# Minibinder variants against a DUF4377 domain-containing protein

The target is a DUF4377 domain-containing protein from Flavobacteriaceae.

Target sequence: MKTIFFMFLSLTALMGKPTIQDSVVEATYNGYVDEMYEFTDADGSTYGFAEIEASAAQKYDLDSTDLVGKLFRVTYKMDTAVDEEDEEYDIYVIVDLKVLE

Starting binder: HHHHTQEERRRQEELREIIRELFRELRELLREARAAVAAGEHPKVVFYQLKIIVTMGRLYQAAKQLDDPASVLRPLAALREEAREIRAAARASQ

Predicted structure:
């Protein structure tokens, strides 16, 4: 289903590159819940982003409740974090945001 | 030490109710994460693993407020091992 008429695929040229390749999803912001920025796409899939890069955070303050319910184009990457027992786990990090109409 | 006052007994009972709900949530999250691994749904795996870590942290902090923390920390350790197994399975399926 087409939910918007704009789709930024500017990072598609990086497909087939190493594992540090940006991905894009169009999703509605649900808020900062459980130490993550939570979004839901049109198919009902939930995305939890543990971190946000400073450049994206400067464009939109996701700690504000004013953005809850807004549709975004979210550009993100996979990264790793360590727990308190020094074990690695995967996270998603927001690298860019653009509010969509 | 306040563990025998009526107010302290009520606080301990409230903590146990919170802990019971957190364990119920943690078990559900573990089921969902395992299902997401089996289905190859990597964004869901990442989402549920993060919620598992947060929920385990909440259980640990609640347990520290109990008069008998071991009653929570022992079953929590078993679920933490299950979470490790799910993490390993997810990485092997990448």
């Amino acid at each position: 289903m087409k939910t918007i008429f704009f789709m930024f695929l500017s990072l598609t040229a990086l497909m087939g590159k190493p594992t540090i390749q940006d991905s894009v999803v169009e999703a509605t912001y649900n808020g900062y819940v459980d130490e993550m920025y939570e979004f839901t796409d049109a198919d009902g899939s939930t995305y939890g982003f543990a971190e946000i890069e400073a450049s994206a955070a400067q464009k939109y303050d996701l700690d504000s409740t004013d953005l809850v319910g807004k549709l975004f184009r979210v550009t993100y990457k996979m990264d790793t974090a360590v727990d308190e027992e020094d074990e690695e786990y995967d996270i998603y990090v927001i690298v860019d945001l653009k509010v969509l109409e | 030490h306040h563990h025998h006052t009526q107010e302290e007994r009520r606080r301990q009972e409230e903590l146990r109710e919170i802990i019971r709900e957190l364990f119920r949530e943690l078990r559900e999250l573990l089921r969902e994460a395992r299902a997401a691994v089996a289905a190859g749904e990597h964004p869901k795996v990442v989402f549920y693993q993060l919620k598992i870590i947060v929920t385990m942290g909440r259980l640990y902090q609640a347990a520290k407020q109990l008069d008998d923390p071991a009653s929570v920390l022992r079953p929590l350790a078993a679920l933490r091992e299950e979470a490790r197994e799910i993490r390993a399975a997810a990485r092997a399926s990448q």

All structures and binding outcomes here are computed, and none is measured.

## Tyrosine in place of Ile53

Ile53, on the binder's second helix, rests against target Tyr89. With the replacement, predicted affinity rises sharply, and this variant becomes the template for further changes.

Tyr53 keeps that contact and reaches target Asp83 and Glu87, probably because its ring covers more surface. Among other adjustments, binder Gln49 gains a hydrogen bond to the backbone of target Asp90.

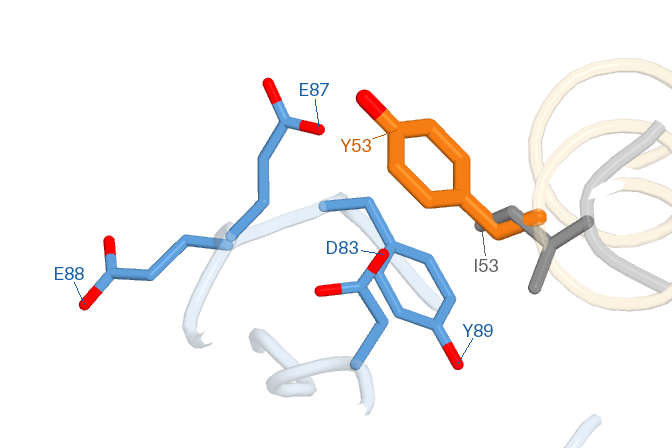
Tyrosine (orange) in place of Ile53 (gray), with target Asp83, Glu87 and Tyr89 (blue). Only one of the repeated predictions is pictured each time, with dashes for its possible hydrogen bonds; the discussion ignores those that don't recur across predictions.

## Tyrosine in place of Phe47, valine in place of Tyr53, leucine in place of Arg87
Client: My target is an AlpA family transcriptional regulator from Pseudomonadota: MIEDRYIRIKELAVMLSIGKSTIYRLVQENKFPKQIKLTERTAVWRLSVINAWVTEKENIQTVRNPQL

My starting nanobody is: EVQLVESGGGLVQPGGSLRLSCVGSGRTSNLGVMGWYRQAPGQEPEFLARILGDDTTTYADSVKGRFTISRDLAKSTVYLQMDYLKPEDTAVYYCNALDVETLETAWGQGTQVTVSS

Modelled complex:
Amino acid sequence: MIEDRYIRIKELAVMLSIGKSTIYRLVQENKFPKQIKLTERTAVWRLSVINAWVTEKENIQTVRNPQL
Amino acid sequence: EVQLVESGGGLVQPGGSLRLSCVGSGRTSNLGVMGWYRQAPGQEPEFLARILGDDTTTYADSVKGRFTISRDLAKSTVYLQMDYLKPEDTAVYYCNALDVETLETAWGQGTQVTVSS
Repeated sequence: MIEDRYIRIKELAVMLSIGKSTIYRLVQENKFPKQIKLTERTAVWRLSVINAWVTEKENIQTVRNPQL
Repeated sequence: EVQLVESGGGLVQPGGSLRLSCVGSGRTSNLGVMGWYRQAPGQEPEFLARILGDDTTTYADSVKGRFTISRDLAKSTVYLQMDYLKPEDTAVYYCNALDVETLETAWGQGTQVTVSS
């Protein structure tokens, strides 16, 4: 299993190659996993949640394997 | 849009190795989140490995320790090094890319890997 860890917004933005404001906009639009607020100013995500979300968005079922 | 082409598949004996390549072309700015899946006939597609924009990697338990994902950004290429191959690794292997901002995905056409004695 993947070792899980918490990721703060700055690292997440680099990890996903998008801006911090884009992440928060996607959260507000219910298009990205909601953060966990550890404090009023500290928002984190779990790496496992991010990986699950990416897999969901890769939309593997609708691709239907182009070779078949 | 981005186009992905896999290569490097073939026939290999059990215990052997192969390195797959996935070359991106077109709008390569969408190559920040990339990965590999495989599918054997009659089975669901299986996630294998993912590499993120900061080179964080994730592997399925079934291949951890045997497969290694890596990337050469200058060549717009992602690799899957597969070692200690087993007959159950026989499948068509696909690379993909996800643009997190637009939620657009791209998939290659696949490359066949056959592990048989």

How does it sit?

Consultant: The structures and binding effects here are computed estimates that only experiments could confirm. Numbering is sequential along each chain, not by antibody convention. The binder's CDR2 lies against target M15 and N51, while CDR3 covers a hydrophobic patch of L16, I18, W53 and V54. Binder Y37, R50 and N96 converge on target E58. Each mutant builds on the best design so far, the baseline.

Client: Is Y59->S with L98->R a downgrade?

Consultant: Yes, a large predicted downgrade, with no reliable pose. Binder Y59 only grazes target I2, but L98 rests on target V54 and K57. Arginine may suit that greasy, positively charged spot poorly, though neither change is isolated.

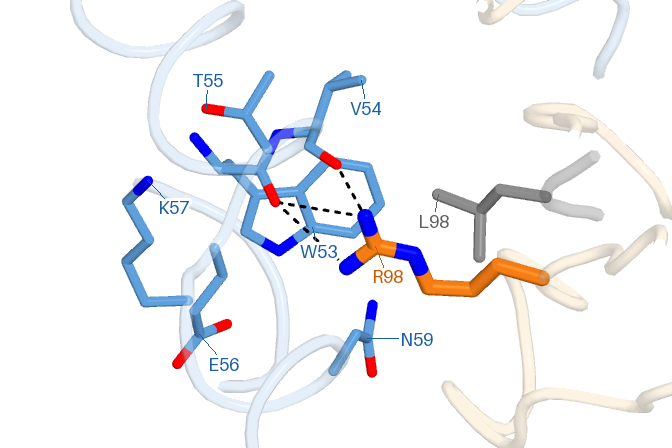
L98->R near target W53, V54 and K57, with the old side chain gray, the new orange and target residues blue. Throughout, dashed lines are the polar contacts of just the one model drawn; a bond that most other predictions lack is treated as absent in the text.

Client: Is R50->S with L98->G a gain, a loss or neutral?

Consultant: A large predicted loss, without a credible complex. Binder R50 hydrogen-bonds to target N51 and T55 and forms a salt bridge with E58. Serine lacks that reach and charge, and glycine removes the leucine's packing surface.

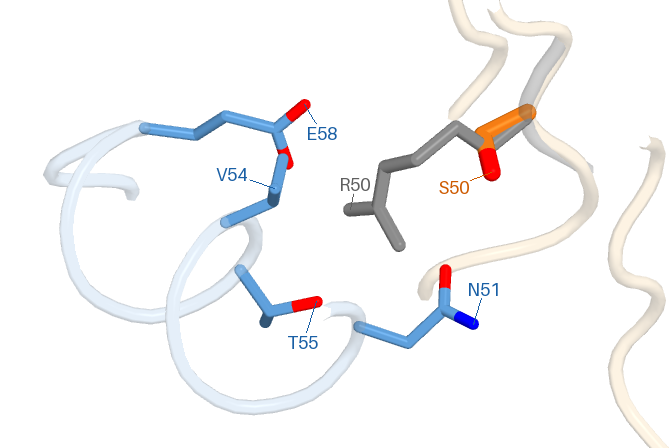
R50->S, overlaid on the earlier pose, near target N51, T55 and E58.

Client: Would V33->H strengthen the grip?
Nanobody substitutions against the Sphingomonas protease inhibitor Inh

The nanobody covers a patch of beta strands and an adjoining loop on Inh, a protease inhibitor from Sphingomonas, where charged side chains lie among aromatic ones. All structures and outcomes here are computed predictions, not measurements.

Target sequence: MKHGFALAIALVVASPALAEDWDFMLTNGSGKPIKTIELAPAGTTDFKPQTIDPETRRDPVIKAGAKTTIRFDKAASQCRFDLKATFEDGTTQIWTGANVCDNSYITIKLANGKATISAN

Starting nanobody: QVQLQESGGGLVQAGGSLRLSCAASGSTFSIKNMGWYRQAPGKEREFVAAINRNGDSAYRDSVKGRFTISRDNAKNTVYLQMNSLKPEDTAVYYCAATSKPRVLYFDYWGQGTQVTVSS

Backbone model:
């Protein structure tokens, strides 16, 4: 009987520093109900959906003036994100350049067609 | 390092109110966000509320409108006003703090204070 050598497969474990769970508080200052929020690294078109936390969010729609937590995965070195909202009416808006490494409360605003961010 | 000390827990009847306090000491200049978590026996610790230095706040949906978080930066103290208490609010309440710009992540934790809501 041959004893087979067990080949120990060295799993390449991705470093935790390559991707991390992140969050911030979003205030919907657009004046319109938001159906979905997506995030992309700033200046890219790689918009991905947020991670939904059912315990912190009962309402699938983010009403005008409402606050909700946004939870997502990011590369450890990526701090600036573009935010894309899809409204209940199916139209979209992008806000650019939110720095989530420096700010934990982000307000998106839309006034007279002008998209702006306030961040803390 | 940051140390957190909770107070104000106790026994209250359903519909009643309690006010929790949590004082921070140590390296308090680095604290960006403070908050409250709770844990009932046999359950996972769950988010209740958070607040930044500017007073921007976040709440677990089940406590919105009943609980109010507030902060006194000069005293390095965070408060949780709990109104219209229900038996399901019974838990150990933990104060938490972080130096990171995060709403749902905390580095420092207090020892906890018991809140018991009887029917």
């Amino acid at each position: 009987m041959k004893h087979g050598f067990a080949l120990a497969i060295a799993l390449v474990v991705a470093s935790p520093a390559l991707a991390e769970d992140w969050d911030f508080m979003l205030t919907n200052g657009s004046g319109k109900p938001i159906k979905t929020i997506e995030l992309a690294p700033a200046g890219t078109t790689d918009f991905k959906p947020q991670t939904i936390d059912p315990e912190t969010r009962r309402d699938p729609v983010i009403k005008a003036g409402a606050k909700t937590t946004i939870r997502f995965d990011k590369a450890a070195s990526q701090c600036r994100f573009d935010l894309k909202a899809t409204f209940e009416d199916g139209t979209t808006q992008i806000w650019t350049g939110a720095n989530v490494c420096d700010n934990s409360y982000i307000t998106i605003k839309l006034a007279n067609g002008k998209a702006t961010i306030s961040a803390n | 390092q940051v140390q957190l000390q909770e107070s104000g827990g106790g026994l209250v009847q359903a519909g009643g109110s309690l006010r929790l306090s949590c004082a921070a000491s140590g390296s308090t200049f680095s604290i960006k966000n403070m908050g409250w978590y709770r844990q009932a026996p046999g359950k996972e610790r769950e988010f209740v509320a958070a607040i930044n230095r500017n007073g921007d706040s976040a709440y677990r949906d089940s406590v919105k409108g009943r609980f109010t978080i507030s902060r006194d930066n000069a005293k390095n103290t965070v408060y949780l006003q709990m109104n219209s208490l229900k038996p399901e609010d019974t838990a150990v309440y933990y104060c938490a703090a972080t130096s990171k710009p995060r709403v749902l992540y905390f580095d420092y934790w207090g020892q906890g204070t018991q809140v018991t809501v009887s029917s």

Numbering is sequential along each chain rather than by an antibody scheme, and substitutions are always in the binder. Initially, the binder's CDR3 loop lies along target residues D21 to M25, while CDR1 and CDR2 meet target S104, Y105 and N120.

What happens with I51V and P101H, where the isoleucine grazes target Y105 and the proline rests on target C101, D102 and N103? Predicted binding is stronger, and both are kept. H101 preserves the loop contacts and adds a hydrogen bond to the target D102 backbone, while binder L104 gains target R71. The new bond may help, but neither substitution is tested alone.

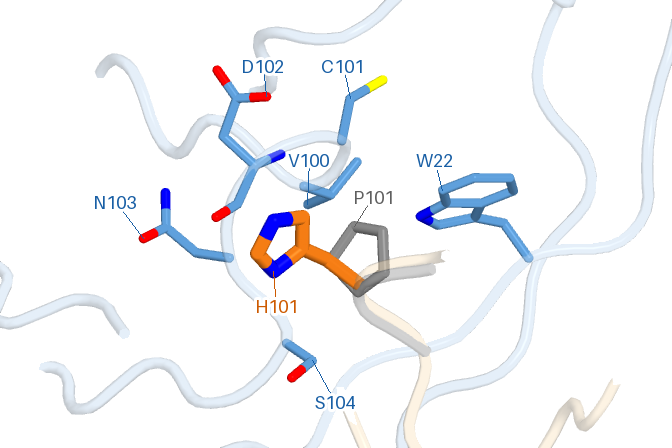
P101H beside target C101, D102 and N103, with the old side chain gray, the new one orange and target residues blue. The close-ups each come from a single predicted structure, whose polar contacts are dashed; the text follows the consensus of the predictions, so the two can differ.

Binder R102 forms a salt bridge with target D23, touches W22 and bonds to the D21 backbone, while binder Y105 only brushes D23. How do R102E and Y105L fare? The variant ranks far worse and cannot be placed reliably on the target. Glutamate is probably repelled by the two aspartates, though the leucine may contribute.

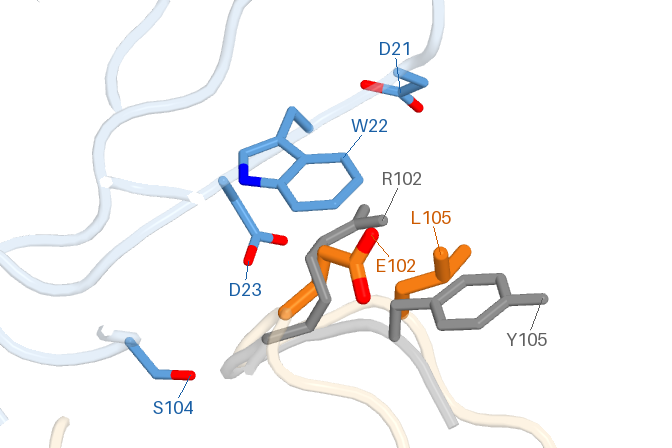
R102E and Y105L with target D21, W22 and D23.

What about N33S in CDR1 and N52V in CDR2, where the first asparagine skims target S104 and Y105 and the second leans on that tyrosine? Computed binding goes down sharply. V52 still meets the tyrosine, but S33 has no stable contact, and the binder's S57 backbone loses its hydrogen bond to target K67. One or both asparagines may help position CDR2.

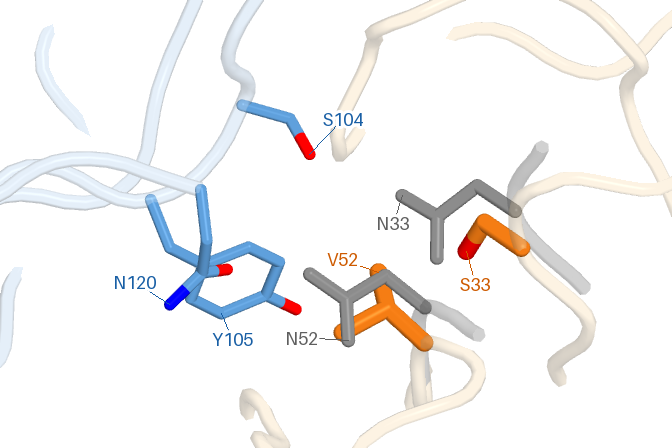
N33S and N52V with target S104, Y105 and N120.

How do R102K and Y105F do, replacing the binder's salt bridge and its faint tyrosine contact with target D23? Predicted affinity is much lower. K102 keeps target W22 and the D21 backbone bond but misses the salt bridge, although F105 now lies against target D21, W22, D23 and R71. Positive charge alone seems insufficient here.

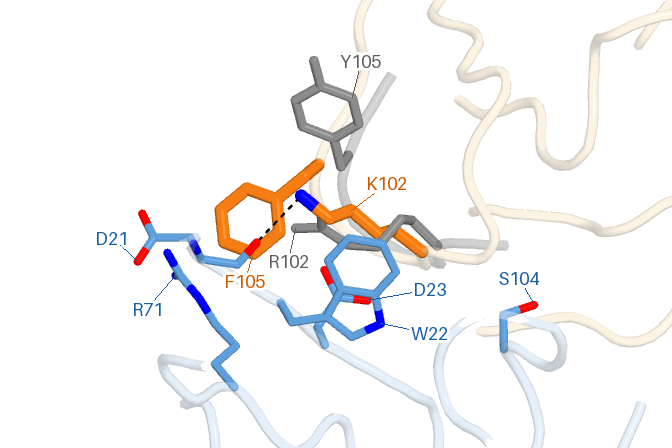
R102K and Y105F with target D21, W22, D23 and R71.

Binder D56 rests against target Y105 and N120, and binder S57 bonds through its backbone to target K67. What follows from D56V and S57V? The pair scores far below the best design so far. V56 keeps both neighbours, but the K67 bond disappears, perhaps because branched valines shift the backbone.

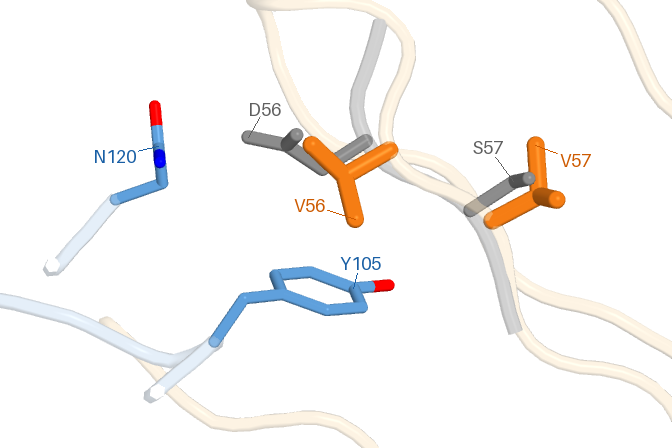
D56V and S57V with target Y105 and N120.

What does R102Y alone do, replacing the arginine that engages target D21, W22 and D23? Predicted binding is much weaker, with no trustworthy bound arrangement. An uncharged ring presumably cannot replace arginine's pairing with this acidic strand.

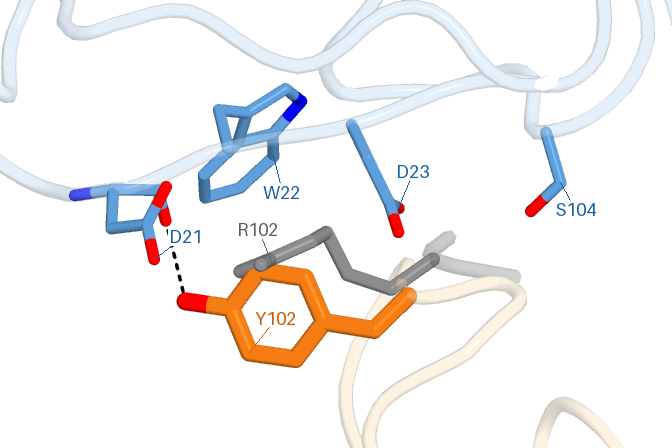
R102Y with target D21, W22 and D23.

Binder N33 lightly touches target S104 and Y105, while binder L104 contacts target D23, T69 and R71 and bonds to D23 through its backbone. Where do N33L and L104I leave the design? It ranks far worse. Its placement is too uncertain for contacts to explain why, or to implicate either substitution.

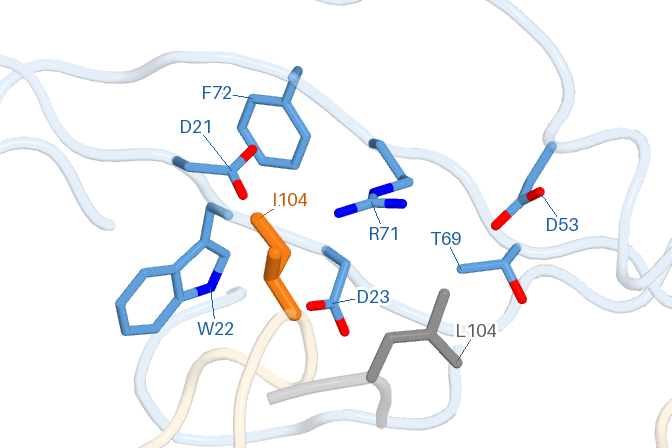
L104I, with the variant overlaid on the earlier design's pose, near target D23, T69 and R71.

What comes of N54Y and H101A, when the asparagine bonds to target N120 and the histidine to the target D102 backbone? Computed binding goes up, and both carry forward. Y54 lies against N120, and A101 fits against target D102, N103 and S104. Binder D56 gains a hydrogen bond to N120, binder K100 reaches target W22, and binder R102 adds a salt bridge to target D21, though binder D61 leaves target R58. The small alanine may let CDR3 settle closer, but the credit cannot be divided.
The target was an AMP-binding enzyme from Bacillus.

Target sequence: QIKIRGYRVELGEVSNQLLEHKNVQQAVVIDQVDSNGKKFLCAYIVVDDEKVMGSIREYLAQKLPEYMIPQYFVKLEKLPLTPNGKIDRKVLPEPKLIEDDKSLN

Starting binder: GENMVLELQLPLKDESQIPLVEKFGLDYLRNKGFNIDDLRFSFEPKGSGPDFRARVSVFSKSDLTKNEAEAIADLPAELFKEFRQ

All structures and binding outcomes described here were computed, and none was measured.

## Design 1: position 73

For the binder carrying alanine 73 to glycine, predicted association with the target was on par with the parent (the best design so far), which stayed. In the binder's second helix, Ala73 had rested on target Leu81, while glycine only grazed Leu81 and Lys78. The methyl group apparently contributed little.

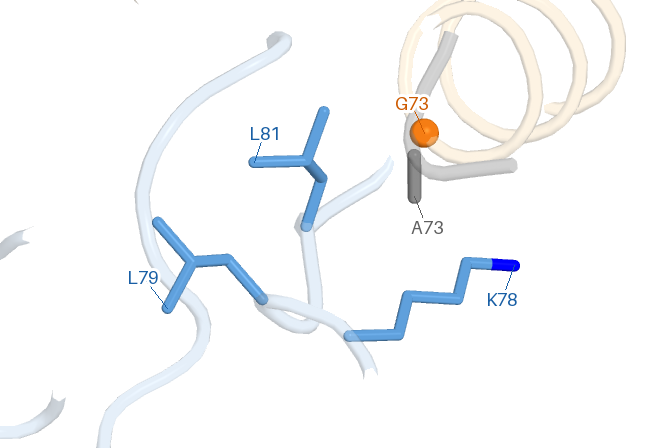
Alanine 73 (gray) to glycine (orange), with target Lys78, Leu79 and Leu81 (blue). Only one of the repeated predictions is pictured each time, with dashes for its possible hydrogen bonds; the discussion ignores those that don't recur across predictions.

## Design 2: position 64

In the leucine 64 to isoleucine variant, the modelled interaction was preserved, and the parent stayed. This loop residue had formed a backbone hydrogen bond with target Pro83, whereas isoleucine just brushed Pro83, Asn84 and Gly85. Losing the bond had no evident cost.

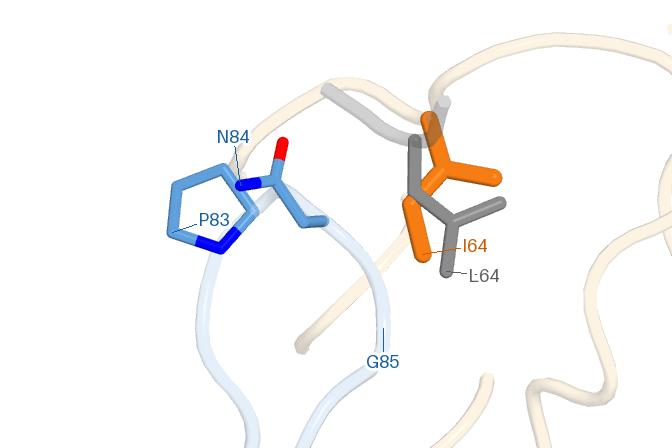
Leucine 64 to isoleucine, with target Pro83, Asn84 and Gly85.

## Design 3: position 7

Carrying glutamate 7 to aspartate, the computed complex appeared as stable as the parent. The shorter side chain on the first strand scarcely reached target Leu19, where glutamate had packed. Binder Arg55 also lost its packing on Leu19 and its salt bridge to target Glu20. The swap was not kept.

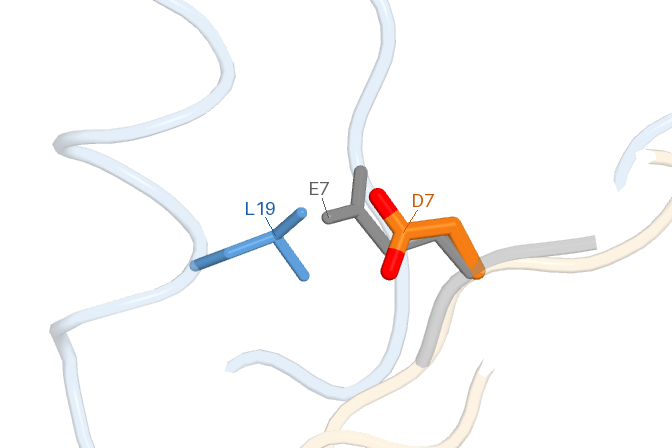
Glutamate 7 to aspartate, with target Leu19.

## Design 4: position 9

.....

## Problem description
Return the lines above precisely as they appear, beginning at the first line and ending at the line with "16, 4: 289903590159819940982003409740974090945001", and nothing after it.

## The answer
# Minibinder variants against a DUF4377 domain-containing protein

The target is a DUF4377 domain-containing protein from Flavobacteriaceae.

Target sequence: MKTIFFMFLSLTALMGKPTIQDSVVEATYNGYVDEMYEFTDADGSTYGFAEIEASAAQKYDLDSTDLVGKLFRVTYKMDTAVDEEDEEYDIYVIVDLKVLE

Starting binder: HHHHTQEERRRQEELREIIRELFRELRELLREARAAVAAGEHPKVVFYQLKIIVTMGRLYQAAKQLDDPASVLRPLAALREEAREIRAAARASQ

Predicted structure:
């Protein structure tokens, strides 16, 4: 289903590159819940982003409740974090945001 | 030490109710994460693993407020091992 008429695929040229390749999803912001920025796409899939890069955070303050319910184009990457027992786990990090109409 | 006052007994009972709900949530999250691994749904795996870590942290902090923390920390350790197994399975399926 087409939910918007704009789709930024500017990072598609990086497909087939190493594992540090940006991905894009169009999703509605649900808020900062459980130490993550939570979004839901049109198919009902939930995305939890543990971190946000400073450049994206400067464009939109996701700690504000004013953005809850807004549709975004979210550009993100996979990264790793360590727990308190020094074990690695995967996270998603927001690298860019653009509010969509 | 306040563990025998009526107010302290009520606080301990409230903590146990919170802990019971957190364990119920943690078990559900573990089921969902395992299902997401089996289905190859990597964004869901990442989402549920993060919620598992947060929920385990909440259980640990609640347990520290109990008069008998071991009653929570022992079953929590078993679920933490299950979470490790799910993490390993997810990485092997990448």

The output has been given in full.